The former president took issue with the finding that he participated in insurrection in connection with the attack on the Capitol staged by his supporters.
“The district court ruled that section three [of the 14th amendment] did not apply to the presidency, because that position is not an ‘officer of the United States’,” lawyers for Trump said in a court filing, responding to the ruling last week.
“The district court nonetheless applied section three to President Trump, finding that he ‘engaged’ in an ‘insurrection’. Should these findings be vacated because the district court self-admittedly lacked jurisdiction to apply section three to President Trump?”
The group that filed the suit on behalf of six state petitioners, Citizens for Responsibility and Ethics in Washington (Crew), also lodged an appeal.
It argued: “Section three of the 14th amendment, passed after the civil war, excludes from federal or state office those who engaged in insurrection against the constitution after previously taking an oath to support it.
“Because the district court found that Trump engaged in insurrection after taking the presidential oath of office, it should have concluded that he is disqualified from office and ordered the secretary of state to exclude him from the Colorado presidential primary ballot.”
The 14th amendment is otherwise generally known for extending equal protection under the law to all people in the US.
Trump faces 91 criminal charges – 17 arising from attempts to overturn the 2020 election – and civil threats including a defamation trial arising from a rape allegation a judge called “substantially true”.
Nonetheless, he dominates polling regarding the Republican presidential nomination and challenges the Democratic incumbent, Joe Biden, in general election polling.
The Colorado suit is one of a number seeking to use the 14th amendment to keep Trump off the ballot.
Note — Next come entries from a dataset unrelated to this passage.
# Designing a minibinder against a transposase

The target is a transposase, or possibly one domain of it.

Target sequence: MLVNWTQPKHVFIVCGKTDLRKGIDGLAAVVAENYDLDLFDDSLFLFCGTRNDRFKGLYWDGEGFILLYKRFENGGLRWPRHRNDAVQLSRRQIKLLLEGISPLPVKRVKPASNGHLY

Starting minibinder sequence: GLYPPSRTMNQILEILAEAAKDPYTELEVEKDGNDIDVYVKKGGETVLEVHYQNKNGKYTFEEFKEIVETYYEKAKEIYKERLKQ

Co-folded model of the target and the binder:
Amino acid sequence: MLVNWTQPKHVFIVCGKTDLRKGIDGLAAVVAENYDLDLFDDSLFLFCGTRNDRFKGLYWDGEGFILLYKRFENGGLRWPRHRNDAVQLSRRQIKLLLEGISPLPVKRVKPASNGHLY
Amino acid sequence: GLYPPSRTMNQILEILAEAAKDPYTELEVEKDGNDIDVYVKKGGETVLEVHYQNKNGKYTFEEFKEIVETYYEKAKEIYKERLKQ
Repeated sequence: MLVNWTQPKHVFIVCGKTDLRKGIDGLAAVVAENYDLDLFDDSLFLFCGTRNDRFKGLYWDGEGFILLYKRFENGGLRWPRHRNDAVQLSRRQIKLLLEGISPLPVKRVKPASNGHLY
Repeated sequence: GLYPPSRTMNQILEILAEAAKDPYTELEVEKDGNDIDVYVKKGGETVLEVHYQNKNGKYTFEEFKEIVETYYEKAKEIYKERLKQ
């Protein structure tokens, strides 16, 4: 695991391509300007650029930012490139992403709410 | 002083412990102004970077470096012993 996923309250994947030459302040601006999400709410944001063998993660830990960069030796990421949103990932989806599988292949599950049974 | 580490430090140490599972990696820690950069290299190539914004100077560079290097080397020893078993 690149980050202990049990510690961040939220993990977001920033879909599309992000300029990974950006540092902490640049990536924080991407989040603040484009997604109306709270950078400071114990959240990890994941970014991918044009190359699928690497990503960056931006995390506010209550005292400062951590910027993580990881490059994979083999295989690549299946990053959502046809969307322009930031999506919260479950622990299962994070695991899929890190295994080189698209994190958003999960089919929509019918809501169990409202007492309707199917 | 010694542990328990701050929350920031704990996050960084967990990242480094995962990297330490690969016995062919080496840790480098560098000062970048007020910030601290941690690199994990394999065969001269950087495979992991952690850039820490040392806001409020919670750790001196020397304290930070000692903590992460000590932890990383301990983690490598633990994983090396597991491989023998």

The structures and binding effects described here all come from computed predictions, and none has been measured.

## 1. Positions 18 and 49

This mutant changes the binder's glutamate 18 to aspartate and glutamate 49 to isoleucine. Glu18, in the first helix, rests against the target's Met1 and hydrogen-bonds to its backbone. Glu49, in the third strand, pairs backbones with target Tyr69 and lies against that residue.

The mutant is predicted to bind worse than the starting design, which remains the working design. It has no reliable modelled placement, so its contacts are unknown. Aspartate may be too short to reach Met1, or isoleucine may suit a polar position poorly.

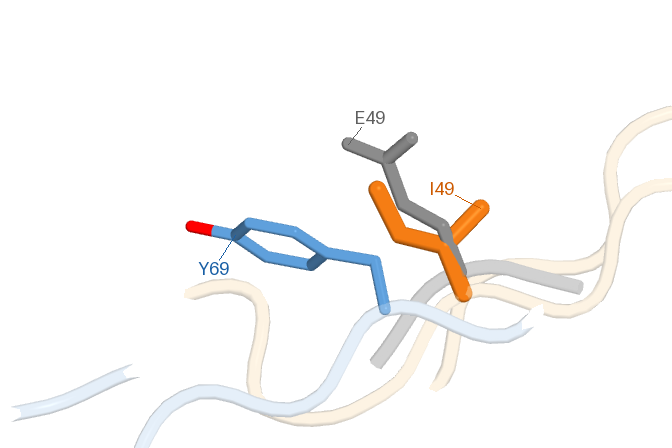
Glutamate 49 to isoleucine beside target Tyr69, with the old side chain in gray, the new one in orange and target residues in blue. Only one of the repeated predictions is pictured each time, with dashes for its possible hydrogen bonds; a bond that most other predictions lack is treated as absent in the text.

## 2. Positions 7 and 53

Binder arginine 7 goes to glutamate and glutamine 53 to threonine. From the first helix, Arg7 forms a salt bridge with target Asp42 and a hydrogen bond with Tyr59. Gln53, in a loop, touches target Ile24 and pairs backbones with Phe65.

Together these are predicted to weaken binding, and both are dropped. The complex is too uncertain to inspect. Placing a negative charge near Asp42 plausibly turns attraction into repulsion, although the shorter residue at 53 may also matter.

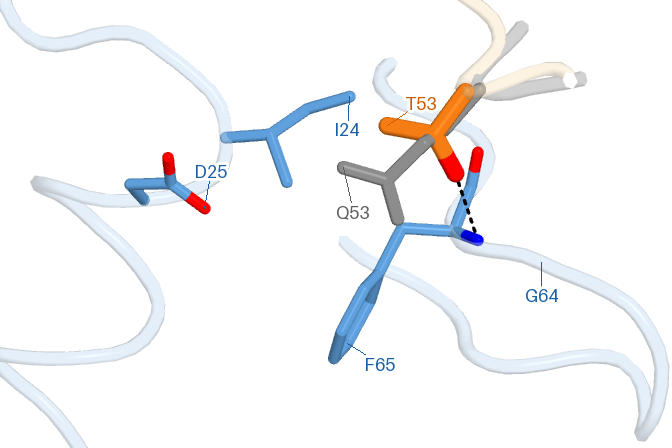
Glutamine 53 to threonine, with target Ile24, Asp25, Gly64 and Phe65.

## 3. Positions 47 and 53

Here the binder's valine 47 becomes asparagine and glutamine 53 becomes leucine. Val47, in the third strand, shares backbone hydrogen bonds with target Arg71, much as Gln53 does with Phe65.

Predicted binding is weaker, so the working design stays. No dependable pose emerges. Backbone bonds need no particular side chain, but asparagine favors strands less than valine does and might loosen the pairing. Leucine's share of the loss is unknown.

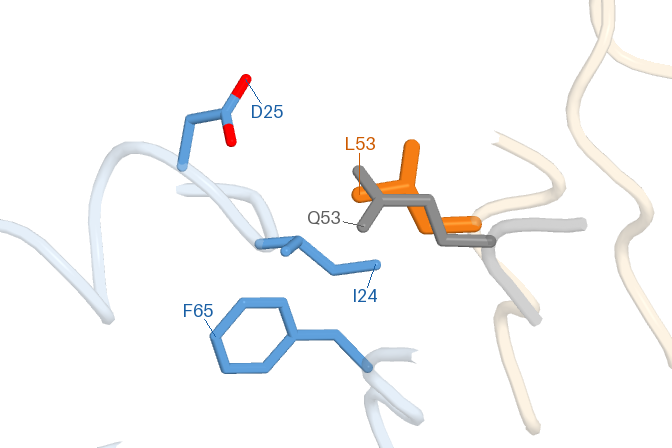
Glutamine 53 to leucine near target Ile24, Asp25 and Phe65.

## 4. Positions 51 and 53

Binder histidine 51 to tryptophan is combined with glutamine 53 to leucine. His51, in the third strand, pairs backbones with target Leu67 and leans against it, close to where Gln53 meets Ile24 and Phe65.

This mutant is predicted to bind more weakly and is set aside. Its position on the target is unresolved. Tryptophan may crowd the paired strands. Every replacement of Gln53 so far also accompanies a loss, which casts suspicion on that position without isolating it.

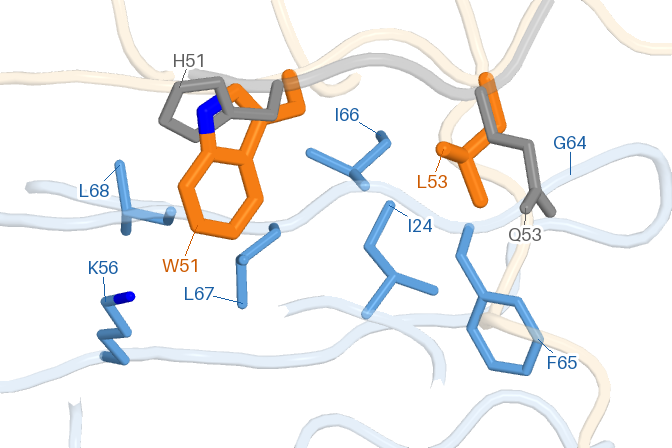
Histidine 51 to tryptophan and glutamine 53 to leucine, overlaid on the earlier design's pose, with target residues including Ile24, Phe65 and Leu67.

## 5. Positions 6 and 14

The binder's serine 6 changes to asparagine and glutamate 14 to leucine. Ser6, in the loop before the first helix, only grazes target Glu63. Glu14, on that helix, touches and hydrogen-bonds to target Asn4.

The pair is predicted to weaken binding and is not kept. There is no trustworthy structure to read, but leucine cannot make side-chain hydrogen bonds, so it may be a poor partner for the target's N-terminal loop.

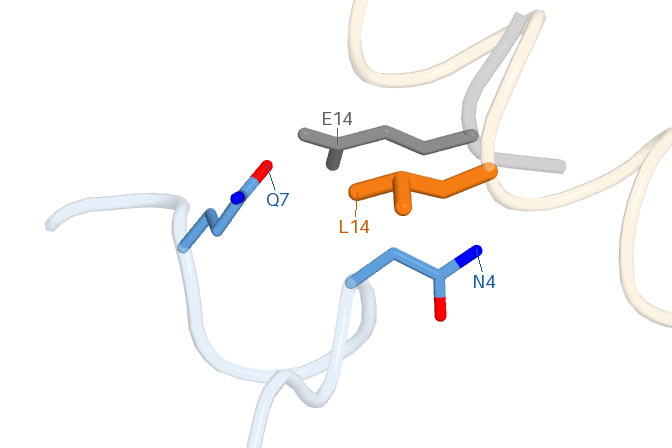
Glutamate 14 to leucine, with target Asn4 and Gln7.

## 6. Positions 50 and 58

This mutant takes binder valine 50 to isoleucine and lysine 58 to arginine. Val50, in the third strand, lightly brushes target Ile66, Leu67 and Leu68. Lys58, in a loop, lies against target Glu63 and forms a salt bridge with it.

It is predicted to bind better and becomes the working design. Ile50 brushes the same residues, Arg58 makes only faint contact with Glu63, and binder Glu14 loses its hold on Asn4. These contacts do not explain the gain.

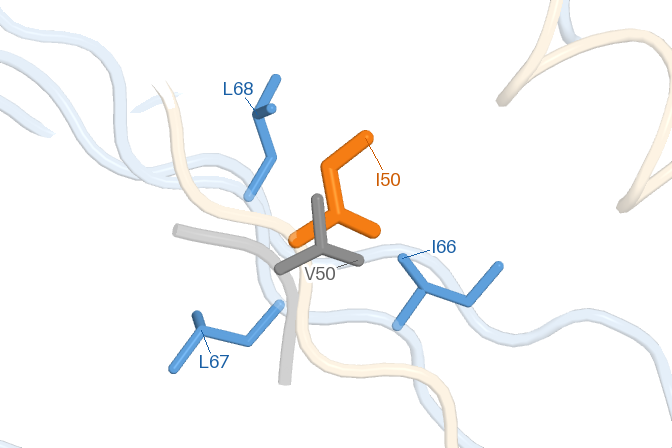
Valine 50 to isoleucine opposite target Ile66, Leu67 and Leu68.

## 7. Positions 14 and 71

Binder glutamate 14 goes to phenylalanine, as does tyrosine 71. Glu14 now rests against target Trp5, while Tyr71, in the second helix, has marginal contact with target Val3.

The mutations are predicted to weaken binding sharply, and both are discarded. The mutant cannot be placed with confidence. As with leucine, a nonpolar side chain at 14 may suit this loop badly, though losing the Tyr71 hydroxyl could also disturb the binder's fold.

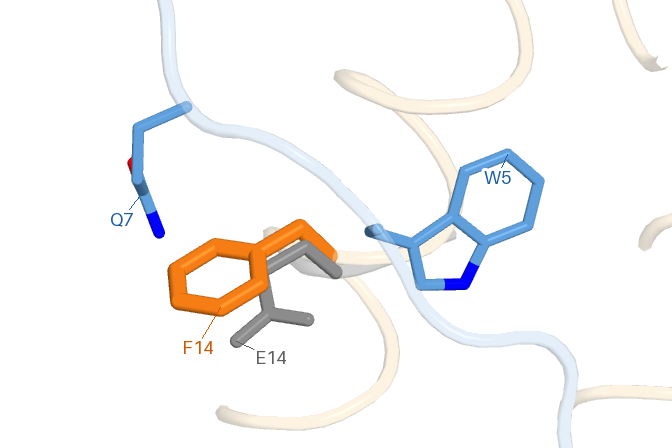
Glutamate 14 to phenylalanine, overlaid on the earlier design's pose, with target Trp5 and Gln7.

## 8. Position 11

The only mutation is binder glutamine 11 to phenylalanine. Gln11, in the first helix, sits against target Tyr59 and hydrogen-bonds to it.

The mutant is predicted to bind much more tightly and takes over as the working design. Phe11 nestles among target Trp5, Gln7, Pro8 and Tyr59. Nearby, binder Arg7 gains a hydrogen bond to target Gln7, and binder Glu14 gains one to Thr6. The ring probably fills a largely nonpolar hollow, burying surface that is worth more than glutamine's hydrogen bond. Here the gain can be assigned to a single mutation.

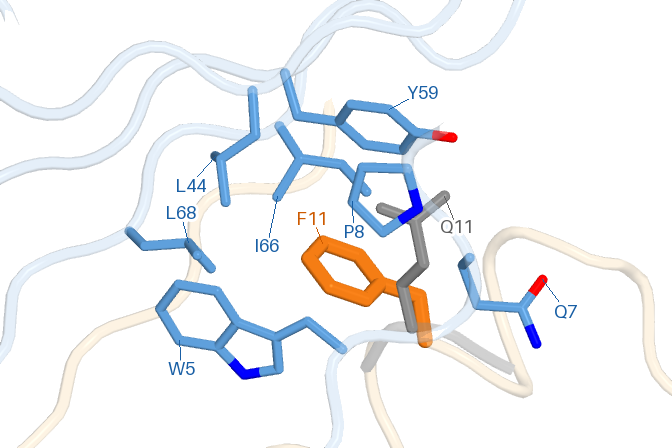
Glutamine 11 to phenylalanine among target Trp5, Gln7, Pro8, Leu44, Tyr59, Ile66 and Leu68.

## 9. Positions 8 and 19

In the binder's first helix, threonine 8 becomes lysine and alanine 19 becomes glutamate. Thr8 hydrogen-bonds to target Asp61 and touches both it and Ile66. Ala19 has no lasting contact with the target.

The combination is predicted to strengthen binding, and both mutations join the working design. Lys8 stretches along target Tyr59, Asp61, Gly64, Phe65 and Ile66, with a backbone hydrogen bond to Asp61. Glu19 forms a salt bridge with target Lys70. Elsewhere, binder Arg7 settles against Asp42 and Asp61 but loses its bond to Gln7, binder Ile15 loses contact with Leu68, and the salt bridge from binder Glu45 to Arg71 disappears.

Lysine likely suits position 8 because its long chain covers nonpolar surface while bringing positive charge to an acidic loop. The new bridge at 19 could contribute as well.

Judges have also ruled against plaintiffs in Michigan and Minnesota. Experts are split over whether the amendment should prevent Trump from seeking office again.
Speaking to the Guardian this month, Eric Foner, the pre-eminent historian of the post-civil war era, discussed “the most important amendment added to the constitution since the Bill of Rights in 1791”.
The question of whether the president is “an officer of the United States”, key to the Colorado ruling, “hasn’t been decided”, Foner said.
“It certainly seems the normal understanding of the term ‘officer’ is someone holding office,” he said. “The president certainly holds office. When the constitution was ratified, there was no president … so it’s unclear … But I don’t see how you can … exclude the president from this language.
“If you take the whole of section three, I think it’s pretty clear that they are trying to keep out of office anybody who committed the acts that section three describes.”
But though Foner said January 6, when Trump sent rioters to the Capitol to stop certification of his defeat to Biden in 2020, was “certainly [an attempt] to halt a constitutional procedure”, whether it was an act of insurrection or rebellion remained open to question.
Most experts expect challenges to Trump under the 14th amendment to reach the US supreme court. As there is no case law on the question, Foner said, legal challenges to Trump will inevitably “take a long time”.
“It would be weird if Trump is elected next fall,” he said, “then a year into his term of office he’s evicted because he doesn’t meet the qualifications. We saw how Trump reacted to actually losing an election. But now, if he won and then was kicked out of office, that would certainly be a red flag in front of a bull.”